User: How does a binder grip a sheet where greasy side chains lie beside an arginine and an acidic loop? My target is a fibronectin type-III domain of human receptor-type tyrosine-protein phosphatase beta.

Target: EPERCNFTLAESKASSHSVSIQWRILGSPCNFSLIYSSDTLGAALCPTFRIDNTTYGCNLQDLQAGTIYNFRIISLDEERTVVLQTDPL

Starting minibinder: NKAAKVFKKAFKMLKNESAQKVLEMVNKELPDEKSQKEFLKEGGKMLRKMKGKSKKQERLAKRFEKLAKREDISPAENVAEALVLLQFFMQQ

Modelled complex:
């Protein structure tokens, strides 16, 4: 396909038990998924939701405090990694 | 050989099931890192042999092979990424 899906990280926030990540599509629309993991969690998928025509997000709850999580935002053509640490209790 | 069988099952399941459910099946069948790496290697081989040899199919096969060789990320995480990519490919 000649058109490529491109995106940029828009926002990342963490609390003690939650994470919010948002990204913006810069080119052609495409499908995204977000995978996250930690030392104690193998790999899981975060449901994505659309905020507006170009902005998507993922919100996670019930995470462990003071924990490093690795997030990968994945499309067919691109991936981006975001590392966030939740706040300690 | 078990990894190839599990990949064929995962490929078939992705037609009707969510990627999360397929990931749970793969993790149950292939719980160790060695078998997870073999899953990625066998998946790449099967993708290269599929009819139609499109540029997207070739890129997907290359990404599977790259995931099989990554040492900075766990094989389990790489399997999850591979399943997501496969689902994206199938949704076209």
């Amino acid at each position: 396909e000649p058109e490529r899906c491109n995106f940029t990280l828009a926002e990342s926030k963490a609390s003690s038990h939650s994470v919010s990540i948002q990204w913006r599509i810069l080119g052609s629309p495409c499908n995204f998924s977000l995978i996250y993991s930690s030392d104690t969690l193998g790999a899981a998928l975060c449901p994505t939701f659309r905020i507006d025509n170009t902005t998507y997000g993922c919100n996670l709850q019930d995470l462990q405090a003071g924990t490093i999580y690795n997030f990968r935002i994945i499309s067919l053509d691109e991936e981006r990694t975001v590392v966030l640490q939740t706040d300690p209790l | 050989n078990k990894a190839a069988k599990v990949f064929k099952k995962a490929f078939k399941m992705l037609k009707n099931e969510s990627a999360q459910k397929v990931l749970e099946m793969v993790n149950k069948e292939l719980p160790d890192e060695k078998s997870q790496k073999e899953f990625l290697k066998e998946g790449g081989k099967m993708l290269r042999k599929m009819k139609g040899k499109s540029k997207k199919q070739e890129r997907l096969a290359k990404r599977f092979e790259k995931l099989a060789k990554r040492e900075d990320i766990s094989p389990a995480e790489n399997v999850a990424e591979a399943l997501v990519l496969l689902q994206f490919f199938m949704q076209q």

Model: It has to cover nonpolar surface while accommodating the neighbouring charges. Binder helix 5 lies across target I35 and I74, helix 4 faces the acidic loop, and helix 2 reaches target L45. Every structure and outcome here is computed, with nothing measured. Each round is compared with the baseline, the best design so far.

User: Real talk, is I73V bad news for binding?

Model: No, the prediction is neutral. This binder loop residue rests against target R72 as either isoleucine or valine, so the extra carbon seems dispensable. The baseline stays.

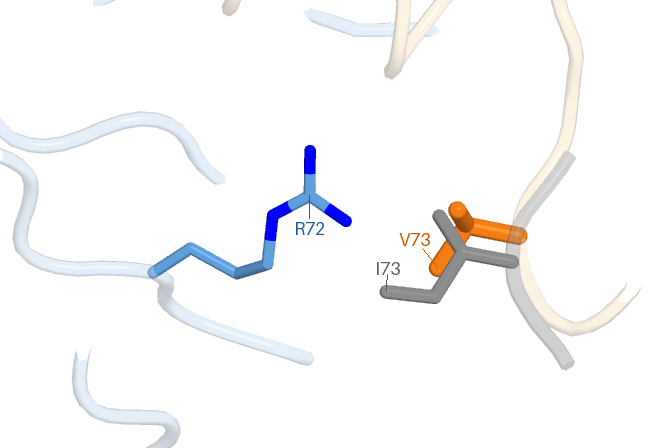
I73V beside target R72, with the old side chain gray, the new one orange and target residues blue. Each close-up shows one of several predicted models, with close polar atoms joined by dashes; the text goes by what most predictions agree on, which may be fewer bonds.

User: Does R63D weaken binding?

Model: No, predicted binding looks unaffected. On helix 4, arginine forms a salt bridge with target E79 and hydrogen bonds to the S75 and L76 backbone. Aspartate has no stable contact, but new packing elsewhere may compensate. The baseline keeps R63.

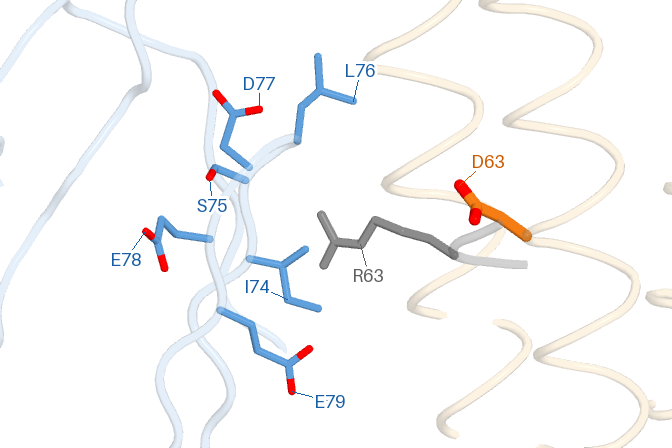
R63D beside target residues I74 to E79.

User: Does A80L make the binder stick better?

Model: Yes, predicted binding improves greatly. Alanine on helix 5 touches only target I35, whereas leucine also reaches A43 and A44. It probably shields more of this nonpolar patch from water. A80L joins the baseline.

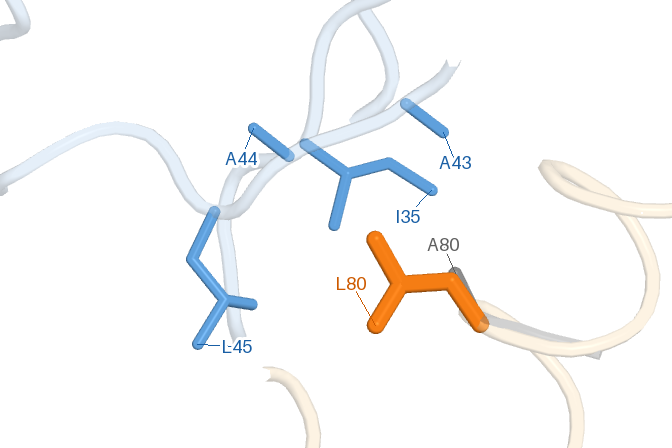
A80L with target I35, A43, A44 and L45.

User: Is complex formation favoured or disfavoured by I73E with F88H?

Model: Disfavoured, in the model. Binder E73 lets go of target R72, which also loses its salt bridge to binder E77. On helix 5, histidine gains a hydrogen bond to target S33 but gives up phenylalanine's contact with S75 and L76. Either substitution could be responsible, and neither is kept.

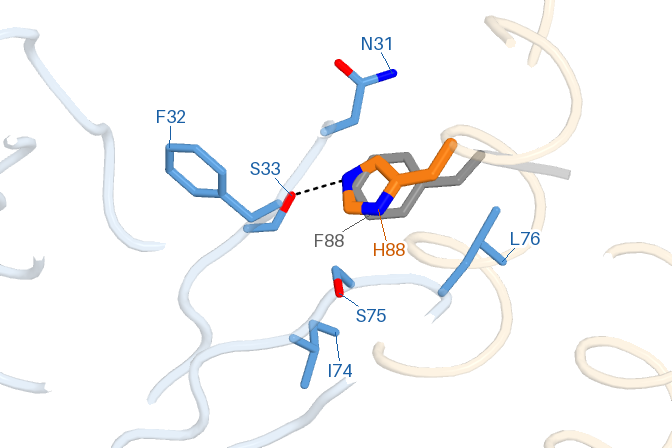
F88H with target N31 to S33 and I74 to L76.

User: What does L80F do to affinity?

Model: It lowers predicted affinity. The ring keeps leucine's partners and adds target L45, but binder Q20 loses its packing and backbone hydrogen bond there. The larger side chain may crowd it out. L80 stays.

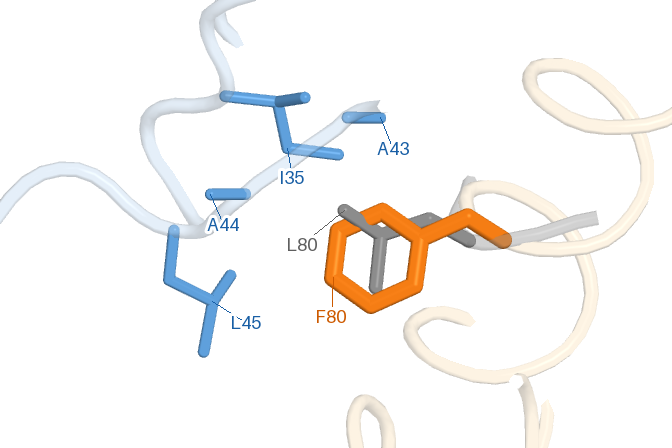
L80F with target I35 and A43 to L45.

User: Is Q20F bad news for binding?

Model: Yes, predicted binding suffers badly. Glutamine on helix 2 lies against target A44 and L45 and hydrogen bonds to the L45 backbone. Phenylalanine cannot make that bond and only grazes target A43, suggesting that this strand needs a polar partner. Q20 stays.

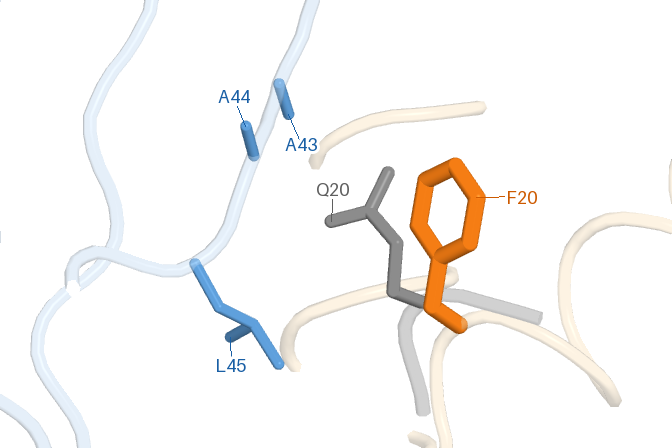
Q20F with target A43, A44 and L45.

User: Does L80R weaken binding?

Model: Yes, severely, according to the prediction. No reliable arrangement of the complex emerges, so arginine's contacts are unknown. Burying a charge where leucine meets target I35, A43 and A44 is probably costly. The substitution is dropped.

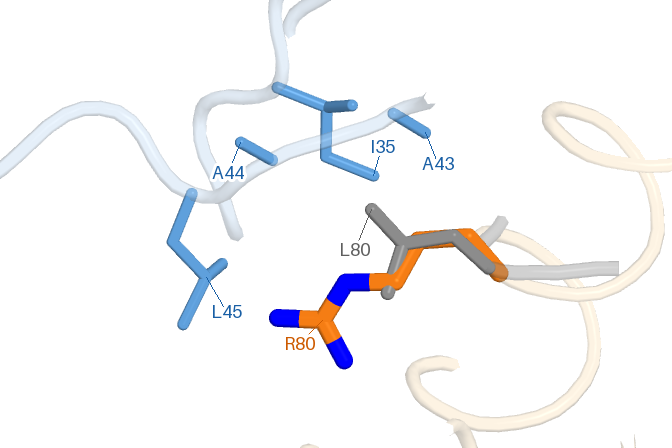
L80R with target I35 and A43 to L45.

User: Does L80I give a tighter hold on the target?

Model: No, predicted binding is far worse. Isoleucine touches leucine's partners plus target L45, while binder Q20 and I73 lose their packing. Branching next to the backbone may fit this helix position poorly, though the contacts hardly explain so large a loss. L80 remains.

**What is expected**
Where a line above holds the word "weaken", copy it.

**Answer for the task**
User: Does R63D weaken binding?
User: Does L80R weaken binding?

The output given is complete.